> _What is needed_: Among the entries below, find the lines with "minibinder" and copy them.

Data supplied START

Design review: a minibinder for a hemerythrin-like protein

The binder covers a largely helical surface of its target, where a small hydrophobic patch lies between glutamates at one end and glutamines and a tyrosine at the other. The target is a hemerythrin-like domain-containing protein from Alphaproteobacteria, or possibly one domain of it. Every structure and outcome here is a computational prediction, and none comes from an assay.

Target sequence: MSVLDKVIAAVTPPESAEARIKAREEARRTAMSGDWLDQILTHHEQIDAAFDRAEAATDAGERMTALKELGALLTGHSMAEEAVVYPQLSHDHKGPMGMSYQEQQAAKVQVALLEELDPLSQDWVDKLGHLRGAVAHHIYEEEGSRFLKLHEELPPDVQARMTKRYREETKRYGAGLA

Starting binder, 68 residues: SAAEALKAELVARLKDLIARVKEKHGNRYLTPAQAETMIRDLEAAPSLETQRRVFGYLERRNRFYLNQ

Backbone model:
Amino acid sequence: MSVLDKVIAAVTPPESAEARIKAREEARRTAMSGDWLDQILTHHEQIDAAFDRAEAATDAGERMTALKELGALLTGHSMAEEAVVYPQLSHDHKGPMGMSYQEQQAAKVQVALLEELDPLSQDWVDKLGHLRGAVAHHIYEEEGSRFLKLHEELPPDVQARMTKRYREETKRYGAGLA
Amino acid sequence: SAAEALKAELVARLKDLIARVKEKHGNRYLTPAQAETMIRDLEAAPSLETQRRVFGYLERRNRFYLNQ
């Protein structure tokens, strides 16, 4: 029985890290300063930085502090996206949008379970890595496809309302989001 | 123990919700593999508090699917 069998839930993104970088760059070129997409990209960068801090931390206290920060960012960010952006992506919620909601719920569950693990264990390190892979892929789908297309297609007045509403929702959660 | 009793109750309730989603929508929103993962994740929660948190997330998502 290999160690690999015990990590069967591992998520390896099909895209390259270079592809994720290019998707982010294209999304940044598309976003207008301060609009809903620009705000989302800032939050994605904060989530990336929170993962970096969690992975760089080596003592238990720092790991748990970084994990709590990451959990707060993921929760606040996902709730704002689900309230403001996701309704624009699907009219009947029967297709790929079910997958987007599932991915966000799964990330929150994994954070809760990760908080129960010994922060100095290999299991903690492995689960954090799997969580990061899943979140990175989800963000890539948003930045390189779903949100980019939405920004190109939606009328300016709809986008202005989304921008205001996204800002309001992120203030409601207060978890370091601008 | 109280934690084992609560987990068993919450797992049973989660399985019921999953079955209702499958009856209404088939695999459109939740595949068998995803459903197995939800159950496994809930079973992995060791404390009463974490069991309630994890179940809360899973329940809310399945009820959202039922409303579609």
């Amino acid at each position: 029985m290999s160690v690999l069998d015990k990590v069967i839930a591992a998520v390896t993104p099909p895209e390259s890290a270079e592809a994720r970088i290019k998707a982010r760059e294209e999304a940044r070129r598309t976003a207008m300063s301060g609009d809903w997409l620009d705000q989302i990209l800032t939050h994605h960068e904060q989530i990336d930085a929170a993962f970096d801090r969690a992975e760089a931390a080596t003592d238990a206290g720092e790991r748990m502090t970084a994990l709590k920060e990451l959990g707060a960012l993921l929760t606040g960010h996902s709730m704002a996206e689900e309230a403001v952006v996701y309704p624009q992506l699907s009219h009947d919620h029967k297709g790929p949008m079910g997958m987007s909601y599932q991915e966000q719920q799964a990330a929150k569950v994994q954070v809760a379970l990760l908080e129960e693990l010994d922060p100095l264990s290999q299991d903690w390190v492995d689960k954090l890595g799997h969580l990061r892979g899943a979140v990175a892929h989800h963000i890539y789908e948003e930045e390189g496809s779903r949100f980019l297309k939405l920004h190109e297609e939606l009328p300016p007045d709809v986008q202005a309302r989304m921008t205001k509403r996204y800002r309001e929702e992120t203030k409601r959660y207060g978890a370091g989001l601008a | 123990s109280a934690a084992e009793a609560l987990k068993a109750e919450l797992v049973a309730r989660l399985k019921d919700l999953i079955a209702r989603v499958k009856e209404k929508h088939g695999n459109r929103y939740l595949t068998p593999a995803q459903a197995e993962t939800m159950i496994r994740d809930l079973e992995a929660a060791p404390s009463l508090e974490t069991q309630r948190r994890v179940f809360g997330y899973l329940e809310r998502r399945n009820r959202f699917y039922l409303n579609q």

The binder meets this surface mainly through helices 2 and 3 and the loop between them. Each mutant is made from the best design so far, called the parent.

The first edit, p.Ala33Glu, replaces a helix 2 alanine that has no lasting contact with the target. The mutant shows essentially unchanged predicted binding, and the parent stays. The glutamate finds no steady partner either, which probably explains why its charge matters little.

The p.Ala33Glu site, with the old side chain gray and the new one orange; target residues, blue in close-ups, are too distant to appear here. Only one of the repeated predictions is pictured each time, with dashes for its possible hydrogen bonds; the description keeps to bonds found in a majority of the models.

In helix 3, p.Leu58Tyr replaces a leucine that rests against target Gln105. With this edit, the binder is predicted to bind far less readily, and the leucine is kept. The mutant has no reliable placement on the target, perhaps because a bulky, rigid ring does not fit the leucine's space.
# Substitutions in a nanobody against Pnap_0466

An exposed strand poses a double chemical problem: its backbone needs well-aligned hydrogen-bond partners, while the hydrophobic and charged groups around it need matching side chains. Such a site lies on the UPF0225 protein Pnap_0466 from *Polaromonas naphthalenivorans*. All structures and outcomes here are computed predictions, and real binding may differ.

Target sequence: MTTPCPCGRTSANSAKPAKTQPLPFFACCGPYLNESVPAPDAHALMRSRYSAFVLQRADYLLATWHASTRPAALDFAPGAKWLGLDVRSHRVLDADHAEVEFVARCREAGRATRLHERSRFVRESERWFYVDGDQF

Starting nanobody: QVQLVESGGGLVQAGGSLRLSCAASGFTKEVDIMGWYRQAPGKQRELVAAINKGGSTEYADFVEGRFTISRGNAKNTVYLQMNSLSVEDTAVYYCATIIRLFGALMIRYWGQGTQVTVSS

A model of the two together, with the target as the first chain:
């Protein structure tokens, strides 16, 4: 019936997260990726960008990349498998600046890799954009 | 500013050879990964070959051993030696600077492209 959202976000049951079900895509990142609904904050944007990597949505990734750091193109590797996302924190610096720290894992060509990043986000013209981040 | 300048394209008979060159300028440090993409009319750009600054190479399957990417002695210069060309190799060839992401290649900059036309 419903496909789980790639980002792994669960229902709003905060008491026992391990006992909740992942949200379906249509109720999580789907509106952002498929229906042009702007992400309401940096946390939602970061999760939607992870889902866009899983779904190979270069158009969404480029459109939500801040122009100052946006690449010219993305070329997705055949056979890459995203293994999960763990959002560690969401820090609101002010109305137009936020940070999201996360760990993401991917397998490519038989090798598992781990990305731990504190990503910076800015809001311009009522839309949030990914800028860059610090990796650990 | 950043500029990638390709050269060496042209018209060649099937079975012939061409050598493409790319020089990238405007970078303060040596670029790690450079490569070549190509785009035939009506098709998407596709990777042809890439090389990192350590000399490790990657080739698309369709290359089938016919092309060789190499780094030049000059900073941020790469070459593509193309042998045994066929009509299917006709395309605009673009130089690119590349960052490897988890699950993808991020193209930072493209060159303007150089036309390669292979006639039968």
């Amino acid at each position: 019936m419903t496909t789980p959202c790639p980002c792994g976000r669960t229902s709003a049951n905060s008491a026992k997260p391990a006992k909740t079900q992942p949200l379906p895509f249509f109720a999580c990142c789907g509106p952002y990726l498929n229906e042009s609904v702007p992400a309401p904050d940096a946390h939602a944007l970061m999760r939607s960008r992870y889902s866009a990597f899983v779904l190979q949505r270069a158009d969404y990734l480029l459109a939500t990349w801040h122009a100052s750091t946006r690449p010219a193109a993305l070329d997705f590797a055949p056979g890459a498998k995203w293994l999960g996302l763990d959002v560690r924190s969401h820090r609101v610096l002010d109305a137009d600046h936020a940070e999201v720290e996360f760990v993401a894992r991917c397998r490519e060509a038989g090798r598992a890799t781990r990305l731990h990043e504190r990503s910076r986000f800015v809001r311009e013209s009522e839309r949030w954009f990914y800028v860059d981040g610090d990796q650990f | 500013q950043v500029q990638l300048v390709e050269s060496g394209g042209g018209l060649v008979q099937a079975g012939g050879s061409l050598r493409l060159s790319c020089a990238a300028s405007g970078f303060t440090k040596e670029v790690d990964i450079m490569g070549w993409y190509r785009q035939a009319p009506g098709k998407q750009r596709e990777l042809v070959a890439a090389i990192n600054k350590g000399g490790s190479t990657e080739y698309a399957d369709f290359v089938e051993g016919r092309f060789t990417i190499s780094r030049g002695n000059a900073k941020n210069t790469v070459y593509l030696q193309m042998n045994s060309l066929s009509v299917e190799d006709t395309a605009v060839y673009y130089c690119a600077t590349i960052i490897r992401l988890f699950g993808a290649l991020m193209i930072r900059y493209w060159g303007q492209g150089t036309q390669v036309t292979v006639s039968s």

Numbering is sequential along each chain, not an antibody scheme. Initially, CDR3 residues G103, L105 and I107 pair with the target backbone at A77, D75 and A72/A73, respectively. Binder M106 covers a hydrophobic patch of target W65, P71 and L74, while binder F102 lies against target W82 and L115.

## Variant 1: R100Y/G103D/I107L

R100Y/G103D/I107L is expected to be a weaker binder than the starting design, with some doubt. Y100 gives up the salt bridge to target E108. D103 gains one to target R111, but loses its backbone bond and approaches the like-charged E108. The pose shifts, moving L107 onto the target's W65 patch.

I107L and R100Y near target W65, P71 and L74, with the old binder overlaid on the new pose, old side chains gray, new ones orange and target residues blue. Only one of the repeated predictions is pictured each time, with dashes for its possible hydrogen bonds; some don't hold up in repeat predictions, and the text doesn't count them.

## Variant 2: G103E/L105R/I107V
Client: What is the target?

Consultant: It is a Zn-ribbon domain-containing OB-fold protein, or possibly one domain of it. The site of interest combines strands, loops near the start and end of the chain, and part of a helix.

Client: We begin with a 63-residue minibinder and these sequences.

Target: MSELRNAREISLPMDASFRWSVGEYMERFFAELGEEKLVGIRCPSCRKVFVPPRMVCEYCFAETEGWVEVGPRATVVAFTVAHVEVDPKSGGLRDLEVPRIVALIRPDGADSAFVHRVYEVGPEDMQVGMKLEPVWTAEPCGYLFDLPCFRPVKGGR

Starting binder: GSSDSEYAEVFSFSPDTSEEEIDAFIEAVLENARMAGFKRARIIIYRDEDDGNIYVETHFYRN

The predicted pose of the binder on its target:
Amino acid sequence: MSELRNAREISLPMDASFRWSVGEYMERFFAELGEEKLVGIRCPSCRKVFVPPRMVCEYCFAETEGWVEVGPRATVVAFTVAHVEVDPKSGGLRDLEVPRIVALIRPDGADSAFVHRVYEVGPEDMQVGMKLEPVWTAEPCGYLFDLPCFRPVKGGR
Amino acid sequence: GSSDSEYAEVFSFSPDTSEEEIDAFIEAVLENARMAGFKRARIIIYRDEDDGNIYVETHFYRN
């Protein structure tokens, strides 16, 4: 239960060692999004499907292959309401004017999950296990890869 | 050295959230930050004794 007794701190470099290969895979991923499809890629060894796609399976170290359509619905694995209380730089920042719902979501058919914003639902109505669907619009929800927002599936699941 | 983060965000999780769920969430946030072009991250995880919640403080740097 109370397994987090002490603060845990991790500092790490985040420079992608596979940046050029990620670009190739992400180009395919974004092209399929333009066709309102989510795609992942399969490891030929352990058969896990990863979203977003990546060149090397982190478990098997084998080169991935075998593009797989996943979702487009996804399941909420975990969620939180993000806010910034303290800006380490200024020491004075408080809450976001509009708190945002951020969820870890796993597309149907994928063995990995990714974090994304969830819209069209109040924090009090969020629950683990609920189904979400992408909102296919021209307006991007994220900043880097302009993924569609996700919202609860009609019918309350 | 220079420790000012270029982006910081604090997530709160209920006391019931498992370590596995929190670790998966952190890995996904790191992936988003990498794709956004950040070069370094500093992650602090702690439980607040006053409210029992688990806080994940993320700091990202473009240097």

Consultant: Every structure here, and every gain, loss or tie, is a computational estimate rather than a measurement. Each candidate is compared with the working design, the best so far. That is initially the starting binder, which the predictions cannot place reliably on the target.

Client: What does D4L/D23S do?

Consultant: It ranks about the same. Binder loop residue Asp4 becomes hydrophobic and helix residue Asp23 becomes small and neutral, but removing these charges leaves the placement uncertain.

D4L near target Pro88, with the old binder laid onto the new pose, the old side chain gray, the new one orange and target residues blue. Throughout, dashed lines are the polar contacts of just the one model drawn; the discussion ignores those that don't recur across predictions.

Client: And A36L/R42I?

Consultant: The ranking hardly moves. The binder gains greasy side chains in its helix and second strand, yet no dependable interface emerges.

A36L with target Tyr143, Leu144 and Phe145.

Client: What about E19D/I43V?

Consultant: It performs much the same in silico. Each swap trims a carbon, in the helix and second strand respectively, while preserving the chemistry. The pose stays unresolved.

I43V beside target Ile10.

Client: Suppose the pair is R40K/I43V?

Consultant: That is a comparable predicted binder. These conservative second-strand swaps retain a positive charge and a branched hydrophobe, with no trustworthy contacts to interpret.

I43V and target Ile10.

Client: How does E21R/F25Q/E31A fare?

Data supplied END

> _Written solution_:
Design review: a minibinder for a hemerythrin-like protein
Client: We begin with a 63-residue minibinder and these sequences.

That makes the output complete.